To make the salmon: [1] Put the wine, water, bay leaves, parsley, and 1 sliced lemon into a large, deep skillet; bring to a simmer. [2] Add salmon, skin-side down. (Add more water, if necessary, to cover the salmon.) Cover skillet and simmer over low heat until the fish is just cooked through, about 8 minutes. [3] Transfer fish to a plate, cover, and refrigerate until completely chilled, about 3 hours. [4] Peel skin from fillet and scrape away any brown flesh. [5] Serve fish over sautéed baby spinach and top with the scallion, remaining lemon slices, and Lemon Mint Tzatziki Sauce. Pair with a cup of cooked orzo.

Per serving:
532 calories, 61 g protein,
9 g carbs, 1 g fiber, 18 g fat

Ellie’s Tip: The thing most guys don’t like about fish is that it’s dry or flavorless. To make yours more appealing, top it with this low-cal, easy-to-make sauce:

Makes: 1 Cup

1 cucumber
1 cup plain, nonfat yogurt, drained
1 tsp olive oil
2 tsp lemon juice
1/2 tsp minced garlic
1/4 tsp lemon zest
1 tbsp chopped mint

To make the sauce:
Peel, seed, and grate the cucumber. Drain it well. In a medium bowl, stir together the yogurt and olive oil. Add the cucumber, lemon juice, garlic, zest, and mint leaves; mix well. Season with salt and pepper to taste, and serve. For an even thicker sauce, line a strainer with a paper towel and put the strainer over a bowl. Put the yogurt in the strainer and place it in the refrigerator to drain and thicken for 3 hours.

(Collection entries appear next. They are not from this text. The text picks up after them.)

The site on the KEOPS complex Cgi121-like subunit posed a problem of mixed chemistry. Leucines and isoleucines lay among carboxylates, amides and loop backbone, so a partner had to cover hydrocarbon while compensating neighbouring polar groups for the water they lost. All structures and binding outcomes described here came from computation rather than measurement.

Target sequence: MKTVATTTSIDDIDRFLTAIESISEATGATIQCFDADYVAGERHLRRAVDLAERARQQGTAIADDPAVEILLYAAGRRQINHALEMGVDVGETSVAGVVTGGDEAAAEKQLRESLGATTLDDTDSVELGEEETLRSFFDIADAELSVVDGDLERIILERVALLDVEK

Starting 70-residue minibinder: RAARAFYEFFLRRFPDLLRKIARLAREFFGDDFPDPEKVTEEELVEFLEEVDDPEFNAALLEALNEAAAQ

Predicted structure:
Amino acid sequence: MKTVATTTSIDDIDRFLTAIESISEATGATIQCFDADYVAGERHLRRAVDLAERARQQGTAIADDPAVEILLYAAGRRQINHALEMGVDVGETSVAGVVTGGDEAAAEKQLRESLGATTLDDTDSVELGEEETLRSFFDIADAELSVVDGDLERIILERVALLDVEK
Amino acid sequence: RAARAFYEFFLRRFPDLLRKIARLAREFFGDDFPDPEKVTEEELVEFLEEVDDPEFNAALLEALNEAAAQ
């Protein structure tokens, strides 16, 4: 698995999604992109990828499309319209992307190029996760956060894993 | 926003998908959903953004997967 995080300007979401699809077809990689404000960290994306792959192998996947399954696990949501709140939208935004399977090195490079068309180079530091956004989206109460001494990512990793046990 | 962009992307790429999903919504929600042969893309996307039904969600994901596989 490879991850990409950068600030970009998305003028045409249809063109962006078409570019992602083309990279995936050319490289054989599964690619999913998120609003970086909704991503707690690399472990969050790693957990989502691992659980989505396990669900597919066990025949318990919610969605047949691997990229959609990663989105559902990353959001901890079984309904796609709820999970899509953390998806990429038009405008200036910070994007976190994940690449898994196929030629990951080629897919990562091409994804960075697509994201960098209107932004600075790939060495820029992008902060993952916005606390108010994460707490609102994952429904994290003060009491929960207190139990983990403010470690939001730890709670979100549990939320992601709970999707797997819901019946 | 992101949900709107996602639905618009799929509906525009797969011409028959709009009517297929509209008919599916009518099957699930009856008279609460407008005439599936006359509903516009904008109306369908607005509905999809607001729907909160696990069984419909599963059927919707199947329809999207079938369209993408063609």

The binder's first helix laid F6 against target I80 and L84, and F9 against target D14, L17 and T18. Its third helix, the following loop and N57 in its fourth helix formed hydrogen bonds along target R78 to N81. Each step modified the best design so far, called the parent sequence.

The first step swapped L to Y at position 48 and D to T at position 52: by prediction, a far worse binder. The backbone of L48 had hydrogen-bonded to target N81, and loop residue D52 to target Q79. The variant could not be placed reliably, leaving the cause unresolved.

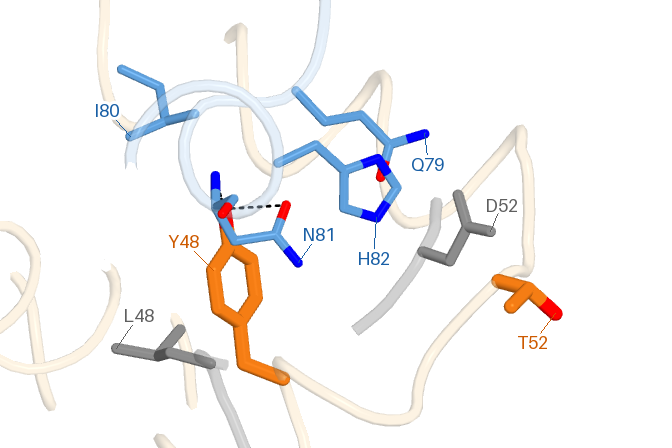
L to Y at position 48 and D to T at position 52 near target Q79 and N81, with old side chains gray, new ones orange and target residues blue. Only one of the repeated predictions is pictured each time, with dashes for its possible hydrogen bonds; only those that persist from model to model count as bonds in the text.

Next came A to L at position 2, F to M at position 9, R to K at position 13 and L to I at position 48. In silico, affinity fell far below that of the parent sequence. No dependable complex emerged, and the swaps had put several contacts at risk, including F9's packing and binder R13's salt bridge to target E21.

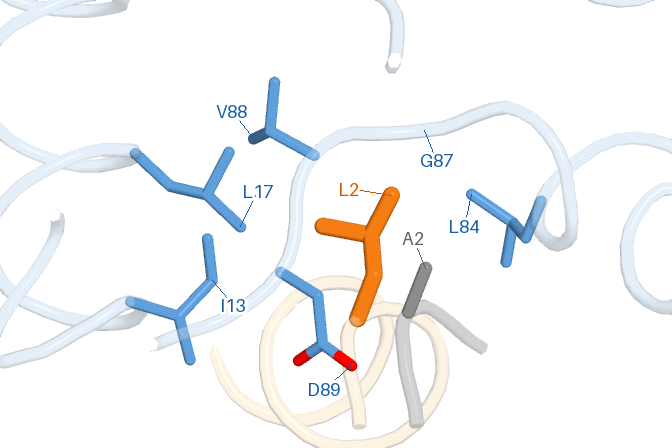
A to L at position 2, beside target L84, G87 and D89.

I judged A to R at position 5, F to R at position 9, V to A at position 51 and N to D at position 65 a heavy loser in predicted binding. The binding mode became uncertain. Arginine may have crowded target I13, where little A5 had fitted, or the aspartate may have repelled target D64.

The Health Benefits of This Recipe:

[A] In addition to providing all the amino acids your muscles need to grow, omega-3 fats in salmon help relieve the inflammation caused by intense workouts, allowing for faster muscle recovery.

[B] Yogurt is packed with active cultures that prevent bad breath and lower your chances for gum disease — a leading cause of tooth loss as you get older. It’s also a rich source of calcium, which is essential for keeping your pearly whites strong and healthy.

[C] Besides tasting great, the mint in the sauce is a potent source of menthol, which helps quell indigestion. As for the scallions and garlic, they supply disease-fighting compounds that have been shown to reduce your risk of heart disease and prostate cancer.

[D] Spinach doesn’t just keep Popeye tough — it also helps make your bones more resistant to fractures. The vitamin K in the greens activates the body’s production of osteocalcin, a protein in bones that calcium locks on to, increasing their strength significantly.

[E] Sick of brown rice but desperate for some carbs? Try orzo. This small, rice-sized pasta supplies a hefty dose of long-lasting energy, plus tons of thiamin, a B vitamin useful for helping the body harness the nutrients present in everything else on your plate.